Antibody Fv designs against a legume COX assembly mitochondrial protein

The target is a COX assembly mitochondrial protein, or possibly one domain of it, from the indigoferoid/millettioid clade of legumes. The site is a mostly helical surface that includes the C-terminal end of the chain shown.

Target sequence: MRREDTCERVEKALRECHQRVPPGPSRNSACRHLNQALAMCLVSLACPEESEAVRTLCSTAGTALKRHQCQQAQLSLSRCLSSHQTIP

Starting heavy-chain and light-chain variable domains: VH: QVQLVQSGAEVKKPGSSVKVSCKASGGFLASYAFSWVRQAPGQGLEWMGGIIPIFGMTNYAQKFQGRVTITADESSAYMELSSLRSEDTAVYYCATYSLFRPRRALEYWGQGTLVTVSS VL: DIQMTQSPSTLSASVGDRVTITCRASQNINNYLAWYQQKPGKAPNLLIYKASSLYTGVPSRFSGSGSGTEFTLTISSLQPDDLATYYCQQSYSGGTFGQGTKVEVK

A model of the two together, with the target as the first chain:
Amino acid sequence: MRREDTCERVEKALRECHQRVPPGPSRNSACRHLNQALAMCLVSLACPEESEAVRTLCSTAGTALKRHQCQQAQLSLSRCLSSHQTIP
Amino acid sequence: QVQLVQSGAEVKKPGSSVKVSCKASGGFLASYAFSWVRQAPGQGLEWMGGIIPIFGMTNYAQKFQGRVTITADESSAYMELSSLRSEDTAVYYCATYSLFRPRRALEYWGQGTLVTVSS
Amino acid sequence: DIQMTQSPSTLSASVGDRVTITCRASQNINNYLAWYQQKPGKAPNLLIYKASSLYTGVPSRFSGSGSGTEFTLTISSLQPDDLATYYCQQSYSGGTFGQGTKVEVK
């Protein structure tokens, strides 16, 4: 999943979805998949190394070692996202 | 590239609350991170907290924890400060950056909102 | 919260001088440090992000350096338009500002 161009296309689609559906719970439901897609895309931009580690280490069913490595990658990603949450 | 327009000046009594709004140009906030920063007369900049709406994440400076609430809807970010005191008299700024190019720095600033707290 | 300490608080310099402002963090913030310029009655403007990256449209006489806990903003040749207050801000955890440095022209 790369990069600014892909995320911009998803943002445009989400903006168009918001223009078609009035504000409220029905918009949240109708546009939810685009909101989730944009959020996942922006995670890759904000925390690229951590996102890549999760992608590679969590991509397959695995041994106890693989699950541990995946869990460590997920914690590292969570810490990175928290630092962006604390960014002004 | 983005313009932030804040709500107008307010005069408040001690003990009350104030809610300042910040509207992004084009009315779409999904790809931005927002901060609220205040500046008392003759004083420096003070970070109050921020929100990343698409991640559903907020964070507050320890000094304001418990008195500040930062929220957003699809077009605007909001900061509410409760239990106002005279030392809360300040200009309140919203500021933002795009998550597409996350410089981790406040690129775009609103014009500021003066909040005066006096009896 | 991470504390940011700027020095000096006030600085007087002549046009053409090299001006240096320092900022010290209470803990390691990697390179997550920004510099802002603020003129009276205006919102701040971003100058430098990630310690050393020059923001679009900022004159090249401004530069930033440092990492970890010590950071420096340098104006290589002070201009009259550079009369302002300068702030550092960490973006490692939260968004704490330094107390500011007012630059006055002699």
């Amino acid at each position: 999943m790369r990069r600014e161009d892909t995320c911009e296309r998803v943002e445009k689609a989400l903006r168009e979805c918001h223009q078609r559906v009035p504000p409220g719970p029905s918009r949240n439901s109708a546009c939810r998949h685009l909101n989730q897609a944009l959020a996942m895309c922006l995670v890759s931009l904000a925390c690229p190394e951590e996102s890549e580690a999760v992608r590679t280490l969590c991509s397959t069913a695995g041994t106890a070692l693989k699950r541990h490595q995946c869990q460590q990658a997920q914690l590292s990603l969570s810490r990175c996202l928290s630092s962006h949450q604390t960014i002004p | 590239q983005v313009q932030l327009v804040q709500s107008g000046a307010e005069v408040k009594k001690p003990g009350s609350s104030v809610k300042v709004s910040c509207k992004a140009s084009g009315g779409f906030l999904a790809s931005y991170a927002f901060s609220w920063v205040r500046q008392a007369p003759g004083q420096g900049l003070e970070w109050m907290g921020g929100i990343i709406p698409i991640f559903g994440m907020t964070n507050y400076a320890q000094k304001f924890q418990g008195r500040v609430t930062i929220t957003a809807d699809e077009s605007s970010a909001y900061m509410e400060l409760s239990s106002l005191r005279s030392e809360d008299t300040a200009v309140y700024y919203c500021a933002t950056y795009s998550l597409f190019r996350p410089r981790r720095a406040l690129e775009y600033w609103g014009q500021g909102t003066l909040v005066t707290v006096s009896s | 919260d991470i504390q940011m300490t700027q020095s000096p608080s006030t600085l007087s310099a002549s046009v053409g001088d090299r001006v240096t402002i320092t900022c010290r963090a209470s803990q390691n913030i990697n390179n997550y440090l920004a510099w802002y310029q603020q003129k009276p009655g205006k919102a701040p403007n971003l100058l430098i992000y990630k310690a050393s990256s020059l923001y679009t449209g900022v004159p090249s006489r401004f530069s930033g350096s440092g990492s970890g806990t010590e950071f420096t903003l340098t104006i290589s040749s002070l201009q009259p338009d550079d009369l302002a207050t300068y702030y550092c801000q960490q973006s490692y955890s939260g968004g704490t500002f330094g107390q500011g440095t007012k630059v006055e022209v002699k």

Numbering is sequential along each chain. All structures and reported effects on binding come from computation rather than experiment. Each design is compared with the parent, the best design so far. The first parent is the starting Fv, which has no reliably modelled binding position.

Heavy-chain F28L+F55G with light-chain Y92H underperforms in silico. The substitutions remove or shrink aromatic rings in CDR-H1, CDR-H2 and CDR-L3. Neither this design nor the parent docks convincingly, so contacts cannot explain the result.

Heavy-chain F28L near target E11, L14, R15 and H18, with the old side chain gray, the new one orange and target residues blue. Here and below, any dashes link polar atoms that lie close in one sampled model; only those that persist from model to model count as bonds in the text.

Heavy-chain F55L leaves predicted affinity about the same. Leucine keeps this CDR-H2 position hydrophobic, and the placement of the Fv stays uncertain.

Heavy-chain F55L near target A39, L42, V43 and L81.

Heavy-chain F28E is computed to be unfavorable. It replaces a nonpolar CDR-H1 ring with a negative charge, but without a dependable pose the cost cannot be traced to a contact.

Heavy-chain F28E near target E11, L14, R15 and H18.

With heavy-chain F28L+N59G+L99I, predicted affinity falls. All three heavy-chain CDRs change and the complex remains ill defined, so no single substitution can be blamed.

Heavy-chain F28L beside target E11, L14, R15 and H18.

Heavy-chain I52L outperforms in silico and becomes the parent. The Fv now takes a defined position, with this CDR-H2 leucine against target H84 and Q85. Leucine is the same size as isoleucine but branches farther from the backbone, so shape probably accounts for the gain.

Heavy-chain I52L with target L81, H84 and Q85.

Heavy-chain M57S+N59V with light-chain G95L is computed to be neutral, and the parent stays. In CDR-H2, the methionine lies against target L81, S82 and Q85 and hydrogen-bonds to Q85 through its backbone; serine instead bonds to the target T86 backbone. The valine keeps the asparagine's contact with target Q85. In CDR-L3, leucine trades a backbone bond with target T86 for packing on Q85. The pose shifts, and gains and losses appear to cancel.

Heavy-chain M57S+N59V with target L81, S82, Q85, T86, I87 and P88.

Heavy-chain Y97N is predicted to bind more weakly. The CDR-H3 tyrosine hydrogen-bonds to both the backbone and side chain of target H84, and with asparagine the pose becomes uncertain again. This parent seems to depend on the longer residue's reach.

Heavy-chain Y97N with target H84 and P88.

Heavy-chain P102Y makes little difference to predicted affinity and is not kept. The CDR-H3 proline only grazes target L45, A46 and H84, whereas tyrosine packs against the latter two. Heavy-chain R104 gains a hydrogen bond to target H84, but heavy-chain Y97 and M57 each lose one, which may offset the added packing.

| The problem |
Reproduce only this range: the first line of the data above through the line with "The target is", both included, exactly as written.

| Exercise answer |
Antibody Fv designs against a legume COX assembly mitochondrial protein

The target is a COX assembly mitochondrial protein, or possibly one domain of it, from the indigoferoid/millettioid clade of legumes. The site is a mostly helical surface that includes the C-terminal end of the chain shown.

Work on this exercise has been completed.